他是大燕的矛,也是大燕的盾,是剑出惊鸿,是不可调和的死局。
殊不知身前的楚翊蓁同样想到了这个。
他瞧着眼前安宁的灯火,便想到那一日血光漫天,他眼中瞪下血泪声嘶力竭却无能为力,被扣押着不许他抬头,脸滚进泥沙里,几乎看不见刑场之上素衣染血的人。

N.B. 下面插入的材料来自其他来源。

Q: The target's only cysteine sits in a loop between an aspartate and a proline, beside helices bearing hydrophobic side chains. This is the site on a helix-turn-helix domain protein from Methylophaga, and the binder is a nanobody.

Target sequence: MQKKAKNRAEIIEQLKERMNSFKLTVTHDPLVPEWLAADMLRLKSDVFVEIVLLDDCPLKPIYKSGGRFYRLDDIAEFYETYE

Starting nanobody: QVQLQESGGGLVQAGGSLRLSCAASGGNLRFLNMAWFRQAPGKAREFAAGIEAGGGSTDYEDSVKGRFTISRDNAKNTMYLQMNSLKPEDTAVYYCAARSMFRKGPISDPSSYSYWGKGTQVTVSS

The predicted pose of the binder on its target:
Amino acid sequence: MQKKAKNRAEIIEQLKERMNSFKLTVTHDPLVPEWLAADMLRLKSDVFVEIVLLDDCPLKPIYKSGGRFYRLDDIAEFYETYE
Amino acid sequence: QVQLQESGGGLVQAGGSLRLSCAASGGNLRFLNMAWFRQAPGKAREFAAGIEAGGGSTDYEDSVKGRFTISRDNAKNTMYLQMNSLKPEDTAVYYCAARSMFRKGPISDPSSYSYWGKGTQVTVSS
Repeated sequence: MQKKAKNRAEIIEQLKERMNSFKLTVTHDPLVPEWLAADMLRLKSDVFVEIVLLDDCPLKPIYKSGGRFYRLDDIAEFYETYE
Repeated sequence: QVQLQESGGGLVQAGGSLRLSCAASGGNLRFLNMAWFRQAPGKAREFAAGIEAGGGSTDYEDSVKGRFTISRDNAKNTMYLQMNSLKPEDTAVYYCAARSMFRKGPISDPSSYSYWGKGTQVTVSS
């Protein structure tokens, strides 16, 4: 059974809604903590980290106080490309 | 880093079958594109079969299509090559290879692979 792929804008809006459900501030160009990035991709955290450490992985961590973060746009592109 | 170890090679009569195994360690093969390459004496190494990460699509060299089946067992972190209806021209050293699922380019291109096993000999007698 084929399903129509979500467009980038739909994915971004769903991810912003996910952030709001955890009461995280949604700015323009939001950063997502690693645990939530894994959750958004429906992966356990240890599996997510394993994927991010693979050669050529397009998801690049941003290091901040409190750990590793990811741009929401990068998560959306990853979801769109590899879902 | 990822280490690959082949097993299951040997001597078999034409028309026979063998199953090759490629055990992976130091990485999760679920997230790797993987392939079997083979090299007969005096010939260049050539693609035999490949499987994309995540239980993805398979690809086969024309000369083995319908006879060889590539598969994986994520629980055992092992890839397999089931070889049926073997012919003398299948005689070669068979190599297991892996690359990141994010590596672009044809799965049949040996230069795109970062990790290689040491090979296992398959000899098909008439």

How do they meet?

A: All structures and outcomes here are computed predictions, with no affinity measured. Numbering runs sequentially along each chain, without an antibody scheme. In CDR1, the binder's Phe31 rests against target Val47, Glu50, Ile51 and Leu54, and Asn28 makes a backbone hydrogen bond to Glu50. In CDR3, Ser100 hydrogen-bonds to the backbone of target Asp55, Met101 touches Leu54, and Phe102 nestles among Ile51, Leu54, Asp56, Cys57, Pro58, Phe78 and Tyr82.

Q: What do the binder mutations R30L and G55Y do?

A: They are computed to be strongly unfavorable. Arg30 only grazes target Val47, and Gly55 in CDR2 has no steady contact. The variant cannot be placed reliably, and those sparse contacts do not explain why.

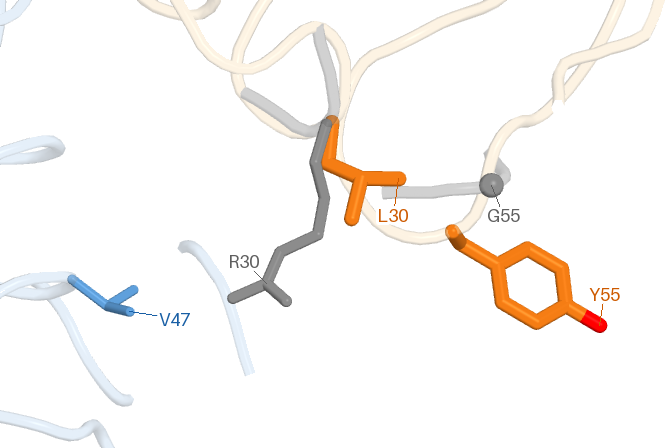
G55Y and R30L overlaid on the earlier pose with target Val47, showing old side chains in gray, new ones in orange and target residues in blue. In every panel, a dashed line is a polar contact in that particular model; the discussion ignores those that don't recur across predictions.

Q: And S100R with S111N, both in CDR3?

恨意再次翻涌,一口银牙几近咬碎。这天杀的皇帝老儿,总有一日,总有一日……
路过一糖葫芦车,赫连空突地发问:“吃糖葫芦吗?”
楚翊蓁赶忙从滔天恨意中回神:“晚膳尽美,塞不下了,侯爷想吃?”
“不想。”
“多谢侯爷记挂,不胜欣喜。”
赫连空想照着他重活回来的年岁,他这会子比楚翊蓁大了十五岁有余,几乎长成一个他,看他实在如年幼稚子,不免照拂。
楚翊蓁想照着他重活回来的年岁,他这会子还比赫连空大一岁呢!这回一定要将夫君宠惯到天上去,断然不能再教谁负了他伤了他,神挡杀神。
下人们惯会看人下菜碟,拿准了主子淡泊利整的性子,便敢大肆偷懒。楚翊蓁琢磨着等过了门儿定然要狠狠立一立家规,竟敢如此伺候侯爷,先拿那厨房的开刀。
如此一匹威武的大马,又驮着两个俊美的人,行人们不免多看,多看,便把人认出来,认出来,反应过这两人是什么境况,便人人都惊悚了。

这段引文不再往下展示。